Carbamezepine is not available intravenously and due to GI intolerance cannot be loaded orally. Treatment is usually started at 100 mg bid of the long-acting formulation and increased over the next 1-2 weeks to a target dose 800-1000 mg/day. Steady state is usually achieved in 4-7 days and the therapeutic serum concentrations range from 25-50 micromoles/litre. Toxic effects are similar to phenytoin and include imbalance, dizziness, diplopia, dysarthria and confusion. Other side effects include rashes, hepatic enzyme induction, neutropenia, hyponatremia and GI upset.  The tendency to cause neutropenia make this agent less desirable for brain tumor patients that may require chemotherapy as part of their treatment.

Levetiracetam has a higher cost than phenytoin or carbamazepine but has a more favorable side effect profile and does not have significant drug interactions.  It is an oral agent that can be started at therapeutic dose immediately without titration.  Typical starting doses of 500 mg twice daily can be increased as high as 1500 mg twice daily as needed for seizure control.  Monitoring levels is not necessary with this agent as there is no toxic level.  Chief side effects include mild dizziness, drowsiness or stomach upset.  On occasion mood changes and irritability have been noted.

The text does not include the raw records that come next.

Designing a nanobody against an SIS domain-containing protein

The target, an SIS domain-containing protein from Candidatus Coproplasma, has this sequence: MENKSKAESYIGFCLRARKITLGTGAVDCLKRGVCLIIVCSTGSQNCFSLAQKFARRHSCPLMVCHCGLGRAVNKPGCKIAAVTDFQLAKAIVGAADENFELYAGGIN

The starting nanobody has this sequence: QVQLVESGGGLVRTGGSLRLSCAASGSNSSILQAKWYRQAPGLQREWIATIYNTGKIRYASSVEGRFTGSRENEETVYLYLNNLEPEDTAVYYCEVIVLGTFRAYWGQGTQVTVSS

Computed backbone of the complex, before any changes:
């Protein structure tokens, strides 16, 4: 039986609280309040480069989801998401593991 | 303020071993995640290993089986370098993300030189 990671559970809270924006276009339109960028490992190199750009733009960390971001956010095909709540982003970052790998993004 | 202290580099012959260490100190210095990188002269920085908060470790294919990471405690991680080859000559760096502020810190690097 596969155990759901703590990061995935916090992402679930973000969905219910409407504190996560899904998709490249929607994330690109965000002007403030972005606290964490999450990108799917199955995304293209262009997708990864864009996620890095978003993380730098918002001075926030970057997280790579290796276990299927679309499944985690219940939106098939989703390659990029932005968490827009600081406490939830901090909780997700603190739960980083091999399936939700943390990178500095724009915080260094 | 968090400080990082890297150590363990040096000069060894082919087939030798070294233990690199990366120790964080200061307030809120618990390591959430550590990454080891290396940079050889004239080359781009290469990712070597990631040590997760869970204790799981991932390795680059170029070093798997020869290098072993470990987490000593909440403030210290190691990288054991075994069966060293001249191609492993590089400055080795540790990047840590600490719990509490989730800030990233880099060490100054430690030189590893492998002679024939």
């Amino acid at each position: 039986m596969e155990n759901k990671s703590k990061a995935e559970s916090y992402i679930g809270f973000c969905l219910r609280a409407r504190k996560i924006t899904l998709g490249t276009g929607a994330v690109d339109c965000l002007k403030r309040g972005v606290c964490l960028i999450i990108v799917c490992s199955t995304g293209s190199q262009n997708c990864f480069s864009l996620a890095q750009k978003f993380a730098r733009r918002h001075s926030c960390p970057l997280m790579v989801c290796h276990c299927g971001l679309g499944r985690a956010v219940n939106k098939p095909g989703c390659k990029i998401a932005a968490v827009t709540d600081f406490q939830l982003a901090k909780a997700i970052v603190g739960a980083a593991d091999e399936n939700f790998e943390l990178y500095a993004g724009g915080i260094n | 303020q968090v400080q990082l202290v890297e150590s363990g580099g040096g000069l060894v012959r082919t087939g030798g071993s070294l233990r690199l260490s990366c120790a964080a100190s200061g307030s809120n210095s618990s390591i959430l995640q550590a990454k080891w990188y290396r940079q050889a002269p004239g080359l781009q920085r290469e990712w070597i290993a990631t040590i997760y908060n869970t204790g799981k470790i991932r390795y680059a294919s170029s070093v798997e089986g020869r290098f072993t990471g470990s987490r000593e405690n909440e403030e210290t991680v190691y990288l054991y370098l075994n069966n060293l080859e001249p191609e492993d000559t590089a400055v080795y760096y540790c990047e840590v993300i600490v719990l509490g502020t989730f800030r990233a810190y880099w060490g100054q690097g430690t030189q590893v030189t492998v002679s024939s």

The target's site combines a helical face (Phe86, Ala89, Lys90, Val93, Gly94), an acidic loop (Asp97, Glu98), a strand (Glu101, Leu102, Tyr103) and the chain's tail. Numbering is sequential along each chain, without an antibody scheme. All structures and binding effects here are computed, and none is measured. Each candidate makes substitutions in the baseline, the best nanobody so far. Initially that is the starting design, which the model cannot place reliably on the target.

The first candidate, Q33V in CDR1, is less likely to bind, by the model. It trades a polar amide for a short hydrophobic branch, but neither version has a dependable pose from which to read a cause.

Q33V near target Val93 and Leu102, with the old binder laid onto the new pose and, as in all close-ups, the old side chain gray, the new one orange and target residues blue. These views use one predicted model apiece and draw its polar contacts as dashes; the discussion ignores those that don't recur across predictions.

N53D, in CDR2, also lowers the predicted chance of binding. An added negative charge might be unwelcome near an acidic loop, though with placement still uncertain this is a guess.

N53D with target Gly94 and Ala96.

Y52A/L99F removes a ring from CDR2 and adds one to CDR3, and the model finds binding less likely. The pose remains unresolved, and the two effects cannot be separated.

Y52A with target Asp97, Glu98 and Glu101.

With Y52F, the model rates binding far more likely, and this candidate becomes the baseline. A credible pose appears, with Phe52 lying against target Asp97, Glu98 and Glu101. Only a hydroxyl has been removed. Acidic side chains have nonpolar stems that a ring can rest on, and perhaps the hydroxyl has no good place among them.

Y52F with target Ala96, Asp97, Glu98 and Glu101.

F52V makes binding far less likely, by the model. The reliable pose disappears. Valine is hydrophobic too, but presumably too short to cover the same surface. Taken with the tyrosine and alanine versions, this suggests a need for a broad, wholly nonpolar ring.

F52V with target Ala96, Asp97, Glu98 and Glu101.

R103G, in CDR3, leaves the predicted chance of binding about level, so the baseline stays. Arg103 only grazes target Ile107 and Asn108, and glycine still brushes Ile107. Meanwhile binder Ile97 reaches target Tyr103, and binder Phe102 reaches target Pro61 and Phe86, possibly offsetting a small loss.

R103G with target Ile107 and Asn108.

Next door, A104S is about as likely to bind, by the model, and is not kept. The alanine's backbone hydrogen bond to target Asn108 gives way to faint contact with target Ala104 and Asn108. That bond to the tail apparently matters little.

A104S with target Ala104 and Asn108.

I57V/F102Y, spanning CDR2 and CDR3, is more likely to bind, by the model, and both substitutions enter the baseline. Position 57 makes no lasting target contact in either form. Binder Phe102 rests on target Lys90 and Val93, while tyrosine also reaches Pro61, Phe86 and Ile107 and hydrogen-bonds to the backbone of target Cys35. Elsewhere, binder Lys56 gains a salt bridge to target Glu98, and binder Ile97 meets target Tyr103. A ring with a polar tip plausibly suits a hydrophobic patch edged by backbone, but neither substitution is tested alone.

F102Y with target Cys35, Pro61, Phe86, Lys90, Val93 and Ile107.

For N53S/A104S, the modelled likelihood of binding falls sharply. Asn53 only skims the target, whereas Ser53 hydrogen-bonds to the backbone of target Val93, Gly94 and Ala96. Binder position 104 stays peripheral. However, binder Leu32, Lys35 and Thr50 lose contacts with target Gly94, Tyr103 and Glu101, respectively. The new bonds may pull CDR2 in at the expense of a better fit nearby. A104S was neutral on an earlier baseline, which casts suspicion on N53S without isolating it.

Duration of therapy with anticonvulsants is uncertain. Because of the frequent presence of residual tumour, the residual scarring from prior surgery and radiation and the high risk of tumour recurrence, most patients will require lifelong anticonvulsant therapy. A few patients with low grade neoplasms, who had a tumour resection and have been seizure-free for a number of years, may be considered for anticonvulsant withdrawal under the direction of their neurologist or surgeon.

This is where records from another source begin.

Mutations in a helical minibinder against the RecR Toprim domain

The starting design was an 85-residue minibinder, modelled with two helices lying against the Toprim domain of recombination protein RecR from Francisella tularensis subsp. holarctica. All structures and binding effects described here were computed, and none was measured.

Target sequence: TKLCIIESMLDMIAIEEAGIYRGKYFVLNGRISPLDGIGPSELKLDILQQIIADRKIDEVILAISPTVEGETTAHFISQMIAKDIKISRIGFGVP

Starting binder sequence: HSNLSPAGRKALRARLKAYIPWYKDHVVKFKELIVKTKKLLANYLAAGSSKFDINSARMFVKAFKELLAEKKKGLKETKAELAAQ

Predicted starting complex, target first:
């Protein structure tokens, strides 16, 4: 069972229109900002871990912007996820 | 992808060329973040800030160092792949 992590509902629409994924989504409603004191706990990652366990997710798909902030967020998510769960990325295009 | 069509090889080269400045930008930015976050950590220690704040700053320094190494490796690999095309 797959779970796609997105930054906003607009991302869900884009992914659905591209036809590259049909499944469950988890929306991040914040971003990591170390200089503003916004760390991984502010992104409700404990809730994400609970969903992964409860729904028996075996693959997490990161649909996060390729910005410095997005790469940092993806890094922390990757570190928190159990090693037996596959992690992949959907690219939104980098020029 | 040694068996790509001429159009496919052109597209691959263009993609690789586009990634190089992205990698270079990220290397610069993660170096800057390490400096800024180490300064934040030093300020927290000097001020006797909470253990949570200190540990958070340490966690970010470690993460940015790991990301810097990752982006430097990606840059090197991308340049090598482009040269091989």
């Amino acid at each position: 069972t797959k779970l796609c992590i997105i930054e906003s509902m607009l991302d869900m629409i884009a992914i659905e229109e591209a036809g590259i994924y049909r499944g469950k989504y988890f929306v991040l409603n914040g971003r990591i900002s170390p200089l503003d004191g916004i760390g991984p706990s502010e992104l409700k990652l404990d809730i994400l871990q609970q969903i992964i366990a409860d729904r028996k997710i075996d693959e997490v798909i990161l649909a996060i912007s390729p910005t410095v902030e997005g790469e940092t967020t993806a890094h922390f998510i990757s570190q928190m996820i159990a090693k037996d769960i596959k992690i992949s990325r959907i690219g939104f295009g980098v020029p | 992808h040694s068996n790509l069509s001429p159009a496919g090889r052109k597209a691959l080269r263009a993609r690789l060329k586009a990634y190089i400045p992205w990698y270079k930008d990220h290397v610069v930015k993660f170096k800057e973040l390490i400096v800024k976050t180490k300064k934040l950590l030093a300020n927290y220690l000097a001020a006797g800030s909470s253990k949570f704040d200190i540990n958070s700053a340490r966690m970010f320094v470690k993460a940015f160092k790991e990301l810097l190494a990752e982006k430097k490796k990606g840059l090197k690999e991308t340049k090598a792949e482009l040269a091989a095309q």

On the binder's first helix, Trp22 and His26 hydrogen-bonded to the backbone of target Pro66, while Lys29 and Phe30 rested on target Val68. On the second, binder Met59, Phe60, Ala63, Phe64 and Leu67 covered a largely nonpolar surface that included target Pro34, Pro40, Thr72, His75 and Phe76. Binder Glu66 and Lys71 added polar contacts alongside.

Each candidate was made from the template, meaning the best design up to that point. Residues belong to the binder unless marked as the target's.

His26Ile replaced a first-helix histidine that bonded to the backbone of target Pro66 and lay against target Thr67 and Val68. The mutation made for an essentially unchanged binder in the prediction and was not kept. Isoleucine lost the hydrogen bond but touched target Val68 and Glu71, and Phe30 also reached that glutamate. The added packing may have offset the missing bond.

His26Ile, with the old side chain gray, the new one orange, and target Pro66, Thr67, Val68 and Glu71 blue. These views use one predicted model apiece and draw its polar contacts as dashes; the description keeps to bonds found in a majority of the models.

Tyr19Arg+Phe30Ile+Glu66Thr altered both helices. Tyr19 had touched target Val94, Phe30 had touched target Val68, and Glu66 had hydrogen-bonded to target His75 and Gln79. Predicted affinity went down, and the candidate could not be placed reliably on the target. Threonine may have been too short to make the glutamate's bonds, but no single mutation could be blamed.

Driving restrictions are necessary for any patient with a seizure disorder. Brain tumour patients need specific consideration as other neurologic deficits may preclude driving i.e. visual field defects, hemiplegia, dementia, etc. British Columbia law requires a patient be seizure-free for 6 months on treatment prior to recommencing driving.

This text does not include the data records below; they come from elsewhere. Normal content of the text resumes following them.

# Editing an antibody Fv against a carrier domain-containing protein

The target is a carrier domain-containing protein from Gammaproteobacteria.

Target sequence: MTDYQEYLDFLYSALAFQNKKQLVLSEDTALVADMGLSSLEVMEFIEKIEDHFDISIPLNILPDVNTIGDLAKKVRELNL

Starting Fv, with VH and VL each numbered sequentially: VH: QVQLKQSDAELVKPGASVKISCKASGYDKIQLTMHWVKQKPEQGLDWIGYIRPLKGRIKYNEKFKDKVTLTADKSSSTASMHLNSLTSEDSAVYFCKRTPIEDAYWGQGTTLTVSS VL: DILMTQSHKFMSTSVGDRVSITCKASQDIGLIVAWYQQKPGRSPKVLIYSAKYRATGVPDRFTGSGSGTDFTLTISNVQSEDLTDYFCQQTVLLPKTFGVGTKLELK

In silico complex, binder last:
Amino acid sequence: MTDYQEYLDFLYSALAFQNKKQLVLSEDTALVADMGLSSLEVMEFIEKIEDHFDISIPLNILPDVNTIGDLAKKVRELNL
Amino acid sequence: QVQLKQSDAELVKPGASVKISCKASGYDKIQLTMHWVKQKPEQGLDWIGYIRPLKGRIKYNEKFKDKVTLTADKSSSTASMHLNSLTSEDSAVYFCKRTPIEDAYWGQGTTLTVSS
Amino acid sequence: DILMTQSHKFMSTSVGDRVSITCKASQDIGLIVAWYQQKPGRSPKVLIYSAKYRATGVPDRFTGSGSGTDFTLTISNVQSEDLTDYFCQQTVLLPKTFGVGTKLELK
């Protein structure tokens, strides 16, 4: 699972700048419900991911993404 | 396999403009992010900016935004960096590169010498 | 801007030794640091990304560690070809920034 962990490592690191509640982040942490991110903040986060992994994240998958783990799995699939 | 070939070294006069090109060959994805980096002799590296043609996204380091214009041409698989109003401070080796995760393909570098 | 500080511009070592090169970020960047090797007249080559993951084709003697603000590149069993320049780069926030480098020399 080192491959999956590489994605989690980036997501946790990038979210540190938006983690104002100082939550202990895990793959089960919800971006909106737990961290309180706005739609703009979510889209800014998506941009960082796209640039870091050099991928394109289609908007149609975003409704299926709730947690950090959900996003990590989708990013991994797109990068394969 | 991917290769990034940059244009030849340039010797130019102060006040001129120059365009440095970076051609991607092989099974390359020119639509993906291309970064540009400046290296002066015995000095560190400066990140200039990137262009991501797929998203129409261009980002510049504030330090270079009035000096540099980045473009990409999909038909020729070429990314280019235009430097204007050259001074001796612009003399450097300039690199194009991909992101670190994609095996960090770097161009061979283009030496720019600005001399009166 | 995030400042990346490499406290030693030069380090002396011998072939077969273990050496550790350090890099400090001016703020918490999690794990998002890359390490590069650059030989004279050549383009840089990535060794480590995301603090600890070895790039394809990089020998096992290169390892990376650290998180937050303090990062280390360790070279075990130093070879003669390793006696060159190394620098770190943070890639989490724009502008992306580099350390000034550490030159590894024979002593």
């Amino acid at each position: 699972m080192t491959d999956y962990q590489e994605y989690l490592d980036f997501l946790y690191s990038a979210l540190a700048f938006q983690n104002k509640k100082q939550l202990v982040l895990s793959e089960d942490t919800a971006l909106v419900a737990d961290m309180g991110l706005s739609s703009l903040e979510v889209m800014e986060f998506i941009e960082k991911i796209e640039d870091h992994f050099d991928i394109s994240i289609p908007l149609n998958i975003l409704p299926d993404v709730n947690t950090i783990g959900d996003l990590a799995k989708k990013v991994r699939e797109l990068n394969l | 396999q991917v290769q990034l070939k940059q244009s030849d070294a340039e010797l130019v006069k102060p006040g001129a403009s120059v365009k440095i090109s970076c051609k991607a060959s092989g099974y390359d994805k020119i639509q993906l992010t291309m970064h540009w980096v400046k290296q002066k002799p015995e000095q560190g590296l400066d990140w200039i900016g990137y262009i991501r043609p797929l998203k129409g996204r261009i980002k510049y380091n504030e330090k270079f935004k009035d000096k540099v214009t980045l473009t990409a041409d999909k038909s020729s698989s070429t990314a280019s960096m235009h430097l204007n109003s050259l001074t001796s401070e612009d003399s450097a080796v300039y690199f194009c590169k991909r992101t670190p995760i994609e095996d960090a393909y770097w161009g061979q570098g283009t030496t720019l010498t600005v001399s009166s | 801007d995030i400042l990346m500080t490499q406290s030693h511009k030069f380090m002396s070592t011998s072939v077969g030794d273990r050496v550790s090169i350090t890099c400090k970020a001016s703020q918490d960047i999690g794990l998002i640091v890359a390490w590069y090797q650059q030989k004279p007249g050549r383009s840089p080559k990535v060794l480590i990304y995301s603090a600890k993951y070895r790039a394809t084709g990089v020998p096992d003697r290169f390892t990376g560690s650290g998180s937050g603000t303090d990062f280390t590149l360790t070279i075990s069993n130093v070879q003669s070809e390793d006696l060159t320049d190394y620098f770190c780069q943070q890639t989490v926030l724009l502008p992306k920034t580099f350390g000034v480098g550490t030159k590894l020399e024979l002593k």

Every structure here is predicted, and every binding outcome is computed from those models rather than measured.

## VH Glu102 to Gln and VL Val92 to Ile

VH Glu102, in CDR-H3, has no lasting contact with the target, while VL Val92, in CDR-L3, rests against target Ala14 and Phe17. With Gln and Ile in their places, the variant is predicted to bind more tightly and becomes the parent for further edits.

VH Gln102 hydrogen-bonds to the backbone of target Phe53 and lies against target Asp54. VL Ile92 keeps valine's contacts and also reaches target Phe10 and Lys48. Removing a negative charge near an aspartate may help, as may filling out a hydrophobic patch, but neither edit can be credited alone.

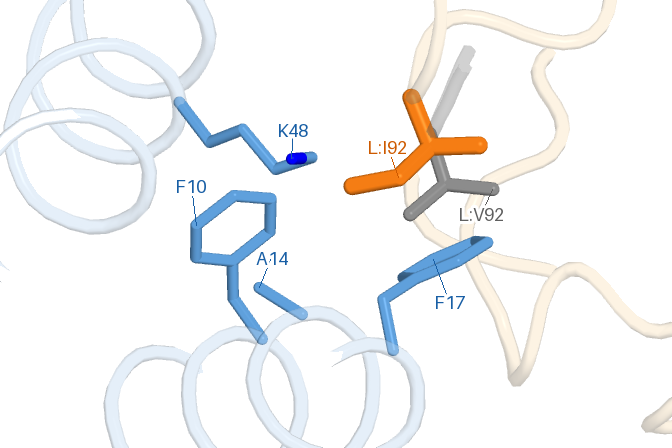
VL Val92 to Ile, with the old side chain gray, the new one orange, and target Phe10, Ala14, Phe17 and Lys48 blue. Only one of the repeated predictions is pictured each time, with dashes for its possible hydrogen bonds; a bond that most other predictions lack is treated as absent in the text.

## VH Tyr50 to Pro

The use of prophylactic anticonvulsants in patients with brain tumours is controversial. Retrospective reviews and a few small prospective studies have failed to show a significant benefit from the early prophylactic use of anticonvulsants (2,3,4). Anticonvulsants have potentially serious side effects and have been associated with severe rashes (Stevens-Johnson syndrome) in a few patients concurrently receiving cranial radiotherapy (5). At this time the routine use of prophylactic anticonvulsants in brain tumour patients who have yet to experience a seizure is not recommended.

References: 

  1. Cascino GD. Epilepsy and brain tumours: implications for treatment. Epilepsia 3: s37-s44, 1990.     
  2. Mahalay M, Dudka L. The role of anticonvulsant medications in the management of patients with anaplastic glioma. Surg Neurol 16:399-401, 1981.     
  3. Moots PL, Maciunes RJ, Eisert DR, et al. The course of seizure disorders in patients with malignant gliomas. Arch Neurol 52:717-724, 1995.     
  4. Glantz M, Friedberg M, Cole B, et al. Double-blind, randomized placebo-controlled trial of anticonvulsant prophylaxis in adults with newly diagnosed brain metastases. Neurology 46:985-991, 1996.     
  5. Delattre J-Y, Safari B, Posner JB. Erythema multiforme and Stevens-Johnson syndrome in patients receiving cranial irradiation and phenytoin. Neurology 40:1144-1145, 1990.